Where reference is made in this clause to ownership, this applies correspondingly for the transfer of usage rights/licence rights for the software product, and these rights shall thus only be transferred subject to a condition precedent.
VII. Liability for defects/Liability limitation/Time-barring
The contractual parties agree that it is not possible to develop programs such that they will work perfectly under all conditions of use. This agreement does not affect the obligation of the user to process the program in an optimal way.
The statutory warranty conditions shall apply, unless otherwise specified elsewhere.
The scope of any claims for rectification shall be limited to the subsequent delivery of a new program / or reworking. In the event of failure to rectify, the contractual partner may reduce the price or withdraw from the contract. The claim for damages due to defective performance is – subject to 6. - excluded.
All warranty rights are excluded, if obvious defects are not signalled within a deadline of two weeks from delivery of the program. In this case, the timely transmission of the complaint within the specified grace period is sufficient for compliance. The burden of proof to show receipt remains unaffected. § 377 German Commercial Code remains unaffected.
If the contractual partner is a contractor, claims for defects shall be time-barred in one year. The relevant legal provisions apply for the start of statutory limitation.
For damages resulting from the destruction of life, personal injury or health damages, H+W accepts liability in accordance with the legal provisions. For other damage – subject to clause 3 – liability shall only be admitted for intent and gross negligence of the user, or his/her statutory agent or assistant or vicarious agent. For other damage caused by negligence, which arises due to infringement of a key contractual obligation, H+W shall also be liable, limited, however, to foreseeable damage in such cases. The liability pursuant to the Product Liability Act remains unaffected by the existing regulations.
VIII. Verbal ancillary agreements
Any modifications made to the contract must be made in writing.
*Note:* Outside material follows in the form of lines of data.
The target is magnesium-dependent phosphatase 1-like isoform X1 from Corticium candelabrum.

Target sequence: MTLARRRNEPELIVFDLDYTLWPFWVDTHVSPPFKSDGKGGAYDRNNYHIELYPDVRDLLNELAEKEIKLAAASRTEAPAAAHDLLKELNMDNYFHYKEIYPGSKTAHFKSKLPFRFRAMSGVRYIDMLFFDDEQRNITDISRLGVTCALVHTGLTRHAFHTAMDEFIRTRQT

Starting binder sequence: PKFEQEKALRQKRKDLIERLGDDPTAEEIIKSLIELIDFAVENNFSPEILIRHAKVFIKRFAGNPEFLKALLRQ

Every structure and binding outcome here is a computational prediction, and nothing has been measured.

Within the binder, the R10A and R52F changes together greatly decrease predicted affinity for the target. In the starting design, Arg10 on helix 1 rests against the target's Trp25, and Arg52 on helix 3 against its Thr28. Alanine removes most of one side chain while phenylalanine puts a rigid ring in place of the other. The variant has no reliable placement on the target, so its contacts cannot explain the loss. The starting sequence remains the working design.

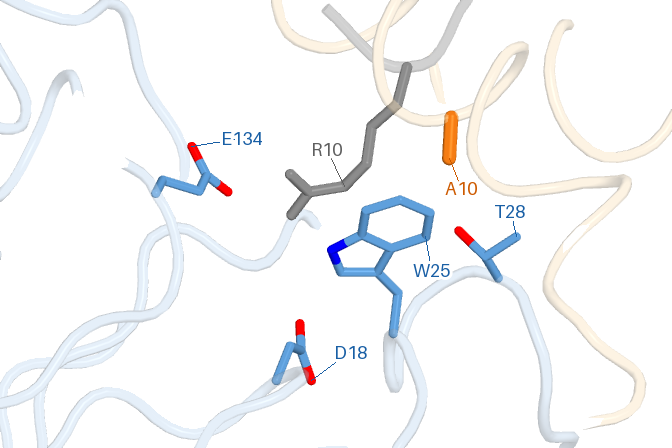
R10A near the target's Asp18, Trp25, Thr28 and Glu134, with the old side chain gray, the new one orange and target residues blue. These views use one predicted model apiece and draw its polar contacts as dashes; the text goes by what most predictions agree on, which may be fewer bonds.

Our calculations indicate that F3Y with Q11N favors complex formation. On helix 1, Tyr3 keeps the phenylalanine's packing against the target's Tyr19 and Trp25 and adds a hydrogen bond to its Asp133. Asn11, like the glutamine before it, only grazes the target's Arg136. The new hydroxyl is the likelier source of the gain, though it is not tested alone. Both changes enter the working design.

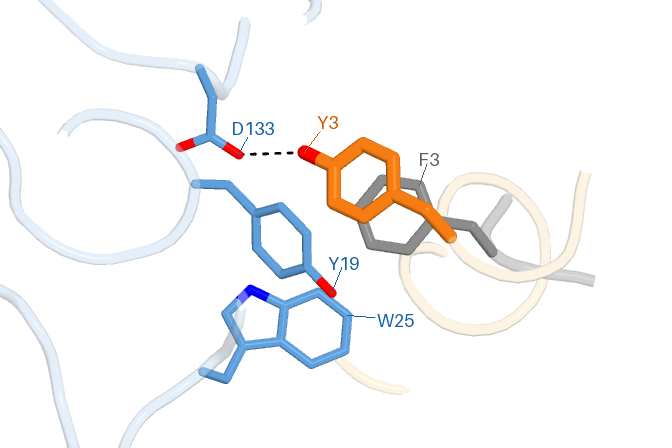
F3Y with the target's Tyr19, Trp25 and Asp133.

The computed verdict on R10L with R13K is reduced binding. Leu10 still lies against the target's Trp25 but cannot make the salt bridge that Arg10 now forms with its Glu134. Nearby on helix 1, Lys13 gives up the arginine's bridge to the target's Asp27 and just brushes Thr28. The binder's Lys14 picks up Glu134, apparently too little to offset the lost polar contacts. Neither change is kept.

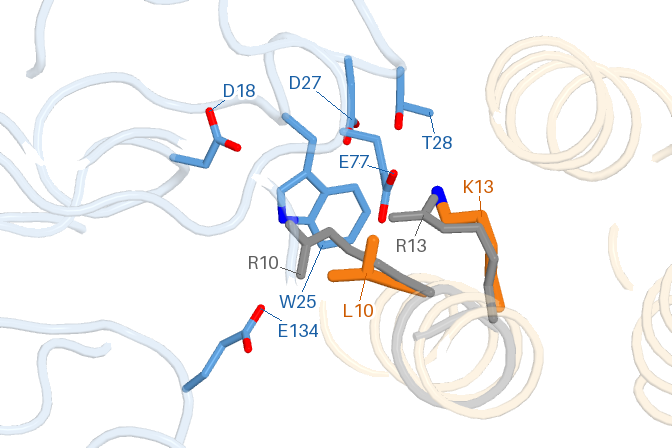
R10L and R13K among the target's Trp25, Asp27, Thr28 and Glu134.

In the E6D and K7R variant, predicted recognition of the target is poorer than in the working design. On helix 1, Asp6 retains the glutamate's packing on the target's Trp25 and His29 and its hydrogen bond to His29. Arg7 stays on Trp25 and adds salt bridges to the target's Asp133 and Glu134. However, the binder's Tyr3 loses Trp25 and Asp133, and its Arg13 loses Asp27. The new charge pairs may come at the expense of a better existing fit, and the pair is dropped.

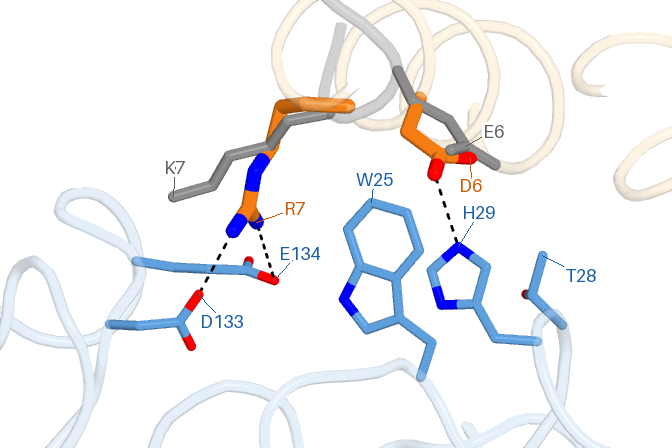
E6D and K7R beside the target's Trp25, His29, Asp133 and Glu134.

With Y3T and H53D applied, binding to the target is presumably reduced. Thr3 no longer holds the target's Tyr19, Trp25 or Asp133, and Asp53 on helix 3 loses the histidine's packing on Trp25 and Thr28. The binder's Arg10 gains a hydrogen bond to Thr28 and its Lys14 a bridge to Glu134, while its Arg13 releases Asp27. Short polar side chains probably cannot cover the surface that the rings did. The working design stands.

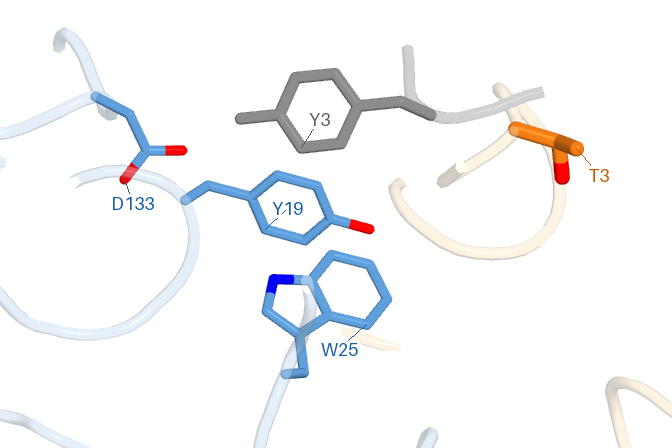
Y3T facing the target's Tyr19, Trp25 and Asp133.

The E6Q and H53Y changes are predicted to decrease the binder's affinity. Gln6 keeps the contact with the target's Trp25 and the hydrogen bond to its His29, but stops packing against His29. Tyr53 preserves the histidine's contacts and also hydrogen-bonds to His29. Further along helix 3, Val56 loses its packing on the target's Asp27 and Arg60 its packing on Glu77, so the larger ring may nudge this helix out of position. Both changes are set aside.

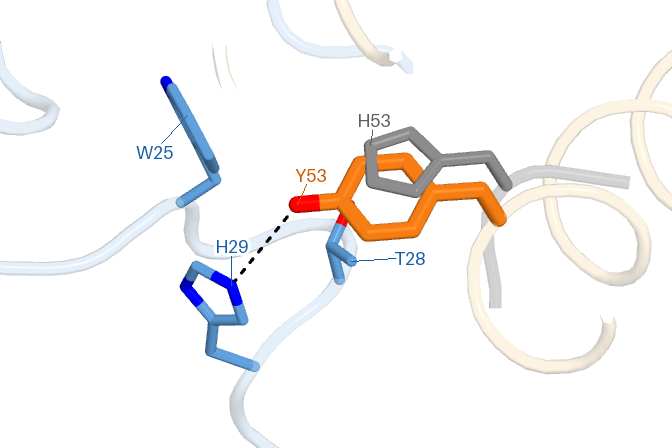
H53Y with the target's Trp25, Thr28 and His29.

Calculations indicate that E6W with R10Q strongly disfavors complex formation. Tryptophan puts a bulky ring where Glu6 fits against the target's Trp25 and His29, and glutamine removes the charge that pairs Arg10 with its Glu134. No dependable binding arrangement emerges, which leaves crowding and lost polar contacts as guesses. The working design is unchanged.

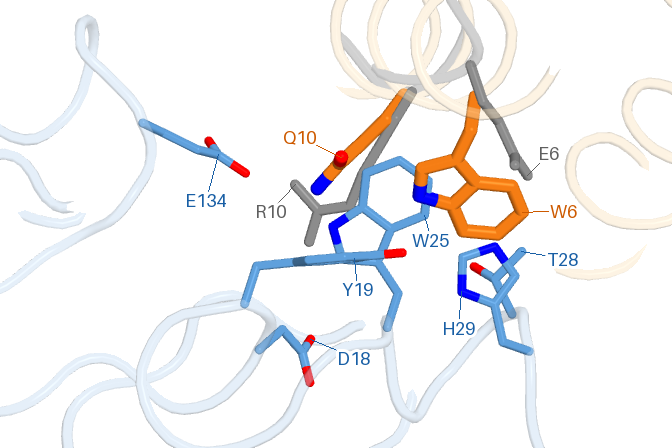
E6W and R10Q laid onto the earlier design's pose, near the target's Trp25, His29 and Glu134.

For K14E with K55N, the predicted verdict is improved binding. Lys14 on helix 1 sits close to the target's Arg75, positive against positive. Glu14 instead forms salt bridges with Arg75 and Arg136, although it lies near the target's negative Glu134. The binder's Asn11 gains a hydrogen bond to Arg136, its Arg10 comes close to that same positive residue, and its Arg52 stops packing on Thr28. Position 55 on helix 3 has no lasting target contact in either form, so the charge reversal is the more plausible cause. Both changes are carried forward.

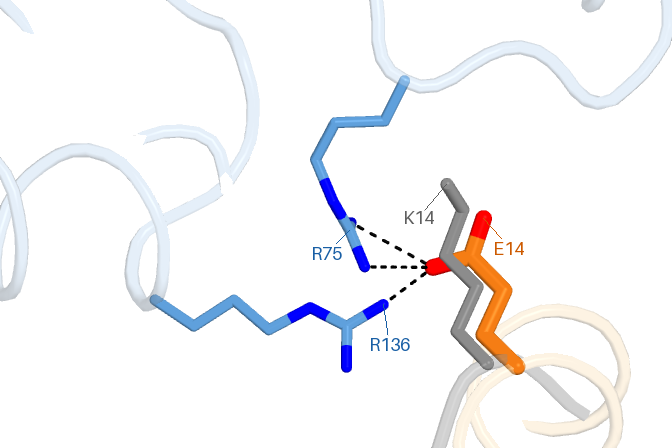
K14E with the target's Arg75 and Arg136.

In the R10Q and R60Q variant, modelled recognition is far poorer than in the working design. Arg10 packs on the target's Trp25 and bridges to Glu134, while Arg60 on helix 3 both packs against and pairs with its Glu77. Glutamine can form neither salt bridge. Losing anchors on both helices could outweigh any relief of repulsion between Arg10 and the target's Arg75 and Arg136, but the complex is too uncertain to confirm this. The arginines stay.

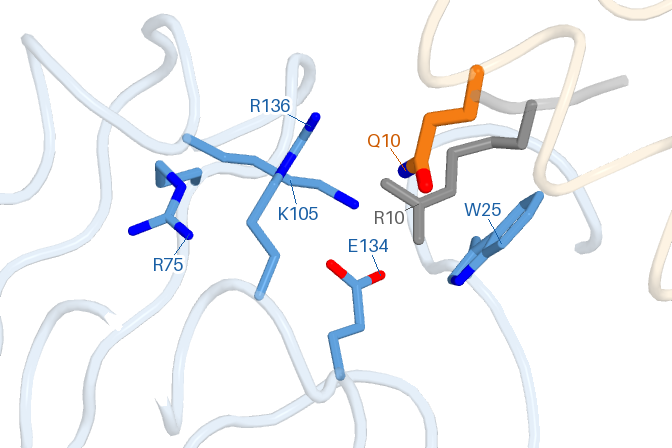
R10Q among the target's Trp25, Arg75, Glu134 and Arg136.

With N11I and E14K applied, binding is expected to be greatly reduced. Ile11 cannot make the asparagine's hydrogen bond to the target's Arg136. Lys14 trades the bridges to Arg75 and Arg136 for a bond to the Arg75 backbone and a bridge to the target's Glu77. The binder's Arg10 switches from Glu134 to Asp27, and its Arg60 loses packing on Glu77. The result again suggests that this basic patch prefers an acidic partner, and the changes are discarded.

There are no verbal ancillary agreements.
IX. Place of performance/Place of jurisdiction/ Applicable law
If Customer is a businessperson, a legal entity under public law or a special fund under public law, Tostedt shall be the place of jurisdiction. The same applies if the contractual partner has no general domestic place of jurisdiction.
Clause 1 does not apply if the legal dispute concerns any claims other than those involving an economic interest or when a single place of jurisdiction is established for the case.
5. The place of performance for delivery and payment is Buchholz, the registered office of H+W.
The law of the Federal Republic of Germany shall govern all legal relationships between H+W and Customer with the exception of the Vienna Sales Convention 1980 (CISG), even if Customer has registered his/her company overseas.